We are currently in the season of Lent, when believers around the world prepare to commemorate Christ’s death and celebrate his resurrection. In many Christian traditions, Lent is a time of fasting, repentance, and prayer. As a result, Lent provides unique opportunities to engage your ministry partners in prayer.
Invite your prayer partners to weep with you before the Lord
Lent invites us to identify with Jesus as “a man of sorrows and acquainted with grief” (Isaiah 53:3). As the writer Tish Harrison Warren put it, “Feeling sadness is the cost of being emotionally alive. It’s the cost, even, of holiness…. Unless we make space for grief, we cannot know the depths of the love of God.”

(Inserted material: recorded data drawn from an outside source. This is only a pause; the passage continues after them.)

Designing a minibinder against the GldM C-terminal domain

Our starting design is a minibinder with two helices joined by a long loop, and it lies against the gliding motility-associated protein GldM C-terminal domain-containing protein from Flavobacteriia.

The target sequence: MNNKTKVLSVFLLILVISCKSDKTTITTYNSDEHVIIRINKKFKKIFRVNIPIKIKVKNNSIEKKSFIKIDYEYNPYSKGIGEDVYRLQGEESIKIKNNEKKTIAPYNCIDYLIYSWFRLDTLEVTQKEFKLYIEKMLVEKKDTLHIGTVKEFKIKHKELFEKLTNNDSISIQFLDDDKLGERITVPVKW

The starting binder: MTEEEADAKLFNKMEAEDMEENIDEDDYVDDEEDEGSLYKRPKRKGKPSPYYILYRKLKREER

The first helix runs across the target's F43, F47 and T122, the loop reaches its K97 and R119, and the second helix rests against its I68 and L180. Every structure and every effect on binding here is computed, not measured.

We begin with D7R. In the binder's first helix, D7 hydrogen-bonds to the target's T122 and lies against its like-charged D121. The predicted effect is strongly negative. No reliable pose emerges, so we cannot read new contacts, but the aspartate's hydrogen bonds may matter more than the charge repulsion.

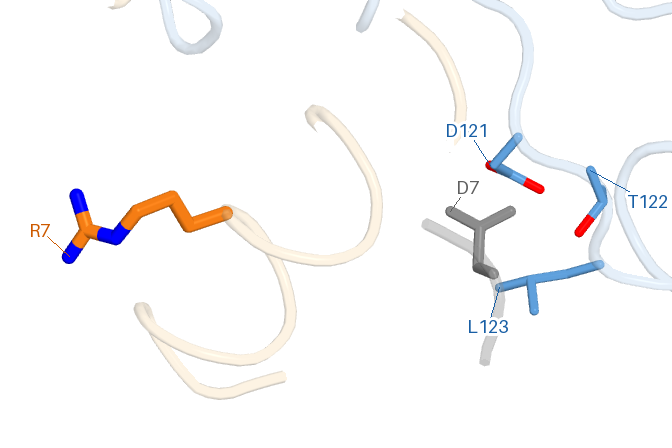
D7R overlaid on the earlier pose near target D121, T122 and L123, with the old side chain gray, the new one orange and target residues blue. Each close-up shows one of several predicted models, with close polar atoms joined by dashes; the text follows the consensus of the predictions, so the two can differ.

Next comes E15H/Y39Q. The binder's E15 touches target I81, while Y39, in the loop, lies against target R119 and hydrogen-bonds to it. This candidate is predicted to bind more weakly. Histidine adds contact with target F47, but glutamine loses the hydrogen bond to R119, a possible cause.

Maybe you have areas of your life or your ministry that are hard right now, or losses that you need to grieve. Perhaps there’s trauma from your past that still hurts, or someone you know is in crisis.
This Lenten season, we encourage you to lean into your grief before the Lord. To lament and allow yourself to weep. And to do so in community by asking for prayer.
When you share vulnerably with your supporters, they feel more connected to you. When that happens, they are more likely to pray for you and stay engaged with your ministry.
In Christ, we can grieve without fearing that our emotions will overwhelm us: we know that we are secure in God’s deep love and constant presence (Ephesians 3:14-19), and that the pain won’t last forever (Revelation 21:4). He is our refuge and strength, and Easter is coming.
Reach out to a ministry partner who’s hurting
Lent also provides an opportunity for you to come alongside prayer partners who may be suffering. As the apostle Paul writes, “Blessed be the God and Father of our Lord Jesus Christ, the Father of mercies and God of all comfort, who comforts us in all our affliction, so that we may be able to comfort those who are in any affliction, with the comfort with which we ourselves are comforted by God” (2 Corinthians 1:3-4).
As a mission worker, you frequently face financial uncertainty, daunting work situations, challenging family dynamics, and health difficulties. Your ministry partners struggle with many of these same things, and you can bless them with the encouragement and comfort that we’ve received from the Lord.
A simple text message or email is all it takes to let a supporter know that you’re thinking about and praying for them. You can also send private messages through Prayvine.
And if you’re unsure how someone is doing, reaching out and asking can be a real blessing to a ministry partner in need.